Step 1:  Understand the state of your business via analysis

Become a student of your business.  Look at your YTD date performance (revenue, margin, sales, opex, consumer sentiment). Compare your YTD performance to prior years. Understand your current trends.  Evaluate your trends through the lens of prior year performance. Take a 360-degree point-of-view of the consumer and competitive landscape for your business. 

Step 2:  Lock-in your EOY Expectations.

Identify where you will land financially at the end of your current fiscal year.  Because you became a student of your business, you are now well versed on your current performance and the opportunity/risks in your business.  Apply your learnings and build out a data-driven forecast model using your current YTD trends to identify where you will end your fiscal year financially.  I personally like to build in “low, mid, high” assumptions into the forecast model using your historical performance trends to help build some flexibility into you budget season plans.   
  
Step 3:  Establish your revenue goals for the upcoming year

Set your “top-down” revenue goals for your annual budget.  Now that you have a data-driven forecast where you will finish your fiscal year, you can now apply “simply math” to identify your revenue targets for the upcoming year.  I will share a simple math example to this exercise.

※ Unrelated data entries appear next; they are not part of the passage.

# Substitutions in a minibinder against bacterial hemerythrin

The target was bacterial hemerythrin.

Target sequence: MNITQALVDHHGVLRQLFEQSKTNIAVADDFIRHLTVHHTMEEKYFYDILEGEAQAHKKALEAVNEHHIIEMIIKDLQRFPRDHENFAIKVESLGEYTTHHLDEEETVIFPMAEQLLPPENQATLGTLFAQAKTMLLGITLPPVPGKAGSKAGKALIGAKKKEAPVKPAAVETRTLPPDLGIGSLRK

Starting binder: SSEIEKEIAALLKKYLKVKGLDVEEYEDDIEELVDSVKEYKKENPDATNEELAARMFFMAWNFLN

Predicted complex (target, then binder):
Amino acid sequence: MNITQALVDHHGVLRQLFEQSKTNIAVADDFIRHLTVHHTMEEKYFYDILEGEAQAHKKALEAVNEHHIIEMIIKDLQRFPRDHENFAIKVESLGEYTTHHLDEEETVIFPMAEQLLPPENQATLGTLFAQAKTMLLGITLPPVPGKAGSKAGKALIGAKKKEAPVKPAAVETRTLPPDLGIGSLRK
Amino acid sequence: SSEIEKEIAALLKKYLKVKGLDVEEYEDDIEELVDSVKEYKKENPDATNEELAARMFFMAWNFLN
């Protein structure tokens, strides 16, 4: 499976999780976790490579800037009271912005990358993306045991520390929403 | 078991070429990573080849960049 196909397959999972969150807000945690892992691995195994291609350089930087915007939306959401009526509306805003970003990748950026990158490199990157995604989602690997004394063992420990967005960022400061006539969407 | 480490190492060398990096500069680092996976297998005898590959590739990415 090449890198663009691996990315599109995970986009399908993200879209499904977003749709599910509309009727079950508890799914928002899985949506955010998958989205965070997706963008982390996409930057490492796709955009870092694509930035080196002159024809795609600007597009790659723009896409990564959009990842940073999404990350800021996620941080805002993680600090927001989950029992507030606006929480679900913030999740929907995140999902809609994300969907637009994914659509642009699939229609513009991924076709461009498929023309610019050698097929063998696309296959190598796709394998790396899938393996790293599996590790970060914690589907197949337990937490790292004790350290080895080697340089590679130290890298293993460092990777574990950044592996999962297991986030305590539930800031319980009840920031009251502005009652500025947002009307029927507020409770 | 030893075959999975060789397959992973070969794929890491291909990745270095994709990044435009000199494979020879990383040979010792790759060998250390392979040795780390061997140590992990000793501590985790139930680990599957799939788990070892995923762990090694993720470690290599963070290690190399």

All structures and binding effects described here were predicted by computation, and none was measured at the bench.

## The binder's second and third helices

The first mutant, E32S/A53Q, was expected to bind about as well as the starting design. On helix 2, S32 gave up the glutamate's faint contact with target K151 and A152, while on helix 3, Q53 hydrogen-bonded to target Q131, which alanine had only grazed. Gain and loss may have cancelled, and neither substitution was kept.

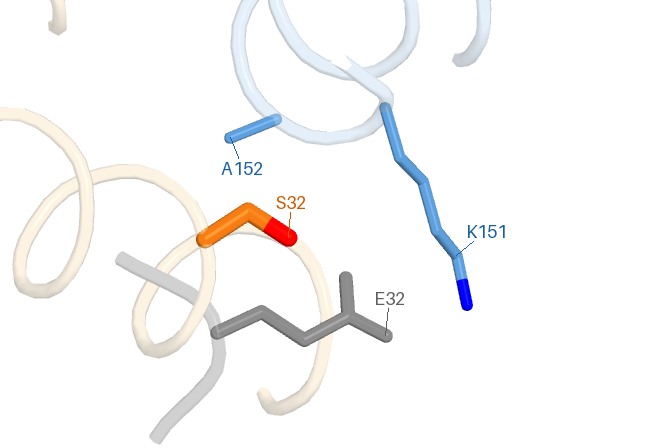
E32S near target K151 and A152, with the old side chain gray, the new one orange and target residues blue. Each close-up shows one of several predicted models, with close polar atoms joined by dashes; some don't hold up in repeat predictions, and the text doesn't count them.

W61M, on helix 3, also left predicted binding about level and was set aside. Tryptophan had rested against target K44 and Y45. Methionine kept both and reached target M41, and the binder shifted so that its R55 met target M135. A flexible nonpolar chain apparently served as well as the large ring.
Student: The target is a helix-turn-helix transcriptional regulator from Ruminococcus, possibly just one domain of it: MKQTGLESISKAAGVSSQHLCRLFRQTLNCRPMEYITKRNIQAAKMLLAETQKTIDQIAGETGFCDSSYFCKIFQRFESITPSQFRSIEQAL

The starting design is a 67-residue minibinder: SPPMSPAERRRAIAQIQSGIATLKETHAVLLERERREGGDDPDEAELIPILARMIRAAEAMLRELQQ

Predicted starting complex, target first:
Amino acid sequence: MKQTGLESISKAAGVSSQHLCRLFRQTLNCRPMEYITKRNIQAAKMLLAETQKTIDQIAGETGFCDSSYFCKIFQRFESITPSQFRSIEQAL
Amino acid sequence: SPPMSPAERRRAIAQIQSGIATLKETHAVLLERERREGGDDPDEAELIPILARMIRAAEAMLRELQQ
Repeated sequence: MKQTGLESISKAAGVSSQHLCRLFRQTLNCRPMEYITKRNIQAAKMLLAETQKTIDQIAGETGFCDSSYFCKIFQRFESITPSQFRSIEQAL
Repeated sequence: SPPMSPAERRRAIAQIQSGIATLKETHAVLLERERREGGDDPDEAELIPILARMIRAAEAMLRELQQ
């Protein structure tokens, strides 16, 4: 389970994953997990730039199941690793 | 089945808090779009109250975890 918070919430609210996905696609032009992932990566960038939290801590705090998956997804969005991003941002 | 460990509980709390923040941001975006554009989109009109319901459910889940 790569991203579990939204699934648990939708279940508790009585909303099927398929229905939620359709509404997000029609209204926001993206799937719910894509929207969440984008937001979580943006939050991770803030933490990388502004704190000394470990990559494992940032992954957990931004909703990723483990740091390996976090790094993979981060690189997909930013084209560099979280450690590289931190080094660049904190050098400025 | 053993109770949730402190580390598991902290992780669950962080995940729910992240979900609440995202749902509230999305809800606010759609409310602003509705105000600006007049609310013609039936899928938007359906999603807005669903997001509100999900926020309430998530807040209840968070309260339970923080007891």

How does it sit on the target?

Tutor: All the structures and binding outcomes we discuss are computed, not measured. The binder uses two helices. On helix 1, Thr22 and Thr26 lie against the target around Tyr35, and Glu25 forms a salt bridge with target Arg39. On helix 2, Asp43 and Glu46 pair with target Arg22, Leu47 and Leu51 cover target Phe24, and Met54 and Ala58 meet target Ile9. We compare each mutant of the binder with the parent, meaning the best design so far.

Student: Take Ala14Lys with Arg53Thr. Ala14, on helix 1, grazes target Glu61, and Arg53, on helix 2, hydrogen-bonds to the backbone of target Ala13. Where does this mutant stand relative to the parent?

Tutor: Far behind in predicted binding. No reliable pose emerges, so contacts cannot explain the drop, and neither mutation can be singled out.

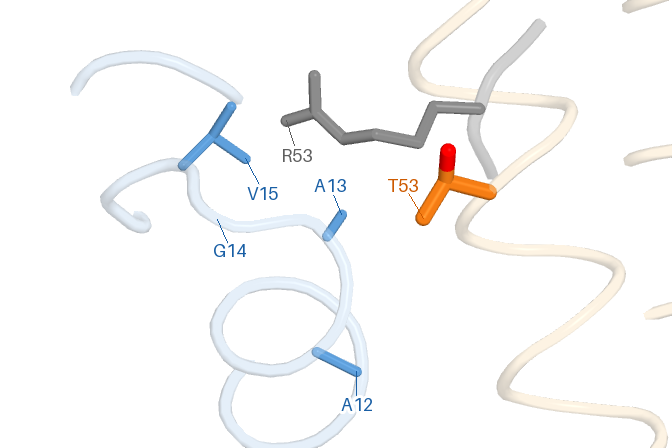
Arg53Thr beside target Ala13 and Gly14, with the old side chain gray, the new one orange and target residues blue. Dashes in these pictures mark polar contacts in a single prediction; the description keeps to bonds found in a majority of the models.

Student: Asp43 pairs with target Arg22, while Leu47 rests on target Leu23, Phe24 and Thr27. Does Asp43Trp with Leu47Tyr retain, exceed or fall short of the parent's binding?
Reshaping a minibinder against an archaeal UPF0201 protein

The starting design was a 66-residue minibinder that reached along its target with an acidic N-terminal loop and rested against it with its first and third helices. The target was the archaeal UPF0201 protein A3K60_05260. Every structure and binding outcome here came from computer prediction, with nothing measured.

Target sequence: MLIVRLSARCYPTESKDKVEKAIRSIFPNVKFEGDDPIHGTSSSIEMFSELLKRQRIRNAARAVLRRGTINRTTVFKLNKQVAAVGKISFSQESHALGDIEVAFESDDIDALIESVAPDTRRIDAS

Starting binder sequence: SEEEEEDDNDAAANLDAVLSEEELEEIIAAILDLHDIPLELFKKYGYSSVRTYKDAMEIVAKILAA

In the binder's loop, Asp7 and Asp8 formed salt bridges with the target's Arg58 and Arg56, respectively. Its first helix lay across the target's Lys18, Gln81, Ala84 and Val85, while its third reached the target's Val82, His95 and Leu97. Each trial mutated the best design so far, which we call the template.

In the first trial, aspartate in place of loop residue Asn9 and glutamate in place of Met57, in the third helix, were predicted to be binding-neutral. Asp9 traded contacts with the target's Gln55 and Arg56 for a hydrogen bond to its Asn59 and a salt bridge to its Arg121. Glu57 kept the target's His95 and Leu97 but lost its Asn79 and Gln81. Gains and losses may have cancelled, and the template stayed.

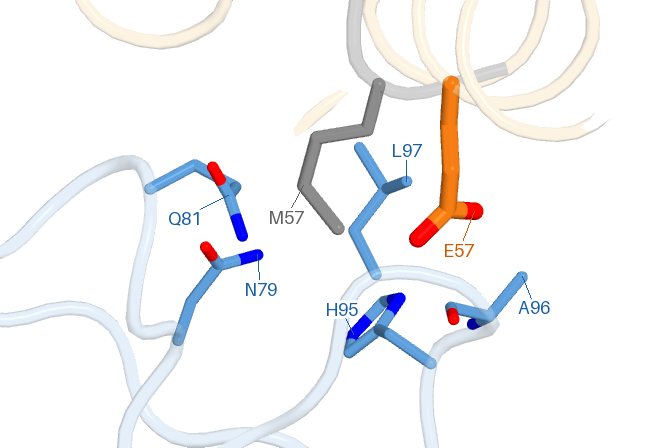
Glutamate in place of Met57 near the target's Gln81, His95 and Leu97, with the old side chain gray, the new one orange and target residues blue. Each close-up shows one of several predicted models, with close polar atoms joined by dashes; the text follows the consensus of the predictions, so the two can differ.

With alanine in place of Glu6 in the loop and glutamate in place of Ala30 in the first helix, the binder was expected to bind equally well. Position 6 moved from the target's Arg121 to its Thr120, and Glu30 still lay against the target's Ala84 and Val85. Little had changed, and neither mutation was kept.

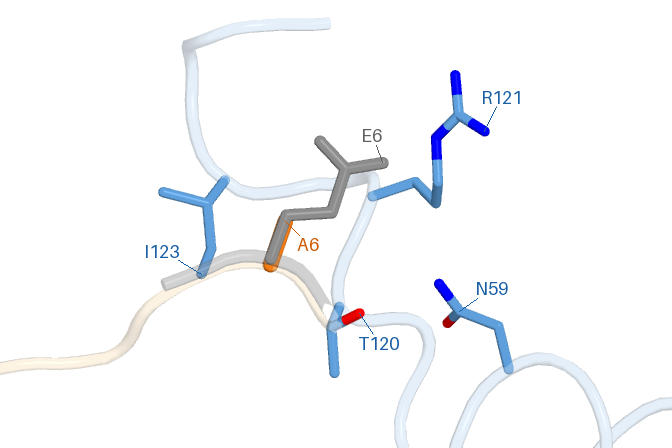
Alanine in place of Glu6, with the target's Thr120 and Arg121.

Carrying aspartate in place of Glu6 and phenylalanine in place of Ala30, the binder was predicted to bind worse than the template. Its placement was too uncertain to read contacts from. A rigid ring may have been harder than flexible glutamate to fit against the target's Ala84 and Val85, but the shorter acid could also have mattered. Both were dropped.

·       You are given direction that you need to deliver a 7% increase in revenue over your current performance

·       Your forecast model predicts the following for your year-end performance:

Low- $100M
Mid- $105M
High- $110M

By applying your 7% year-over-year performance to your forecasted expectations, you now can get started knowing that you need to deliver between $107M-$118M next year.

As you continue through the budget cycle (which from my experience can range anywhere from 3-5 months), you will be able to refine your forecast assumptions as your monthly performance comes in each month.

This 3-step process can help you kickstart your budget cycle, and equip the rest of your team now that you have established these high-level “top down” revenue assumptions.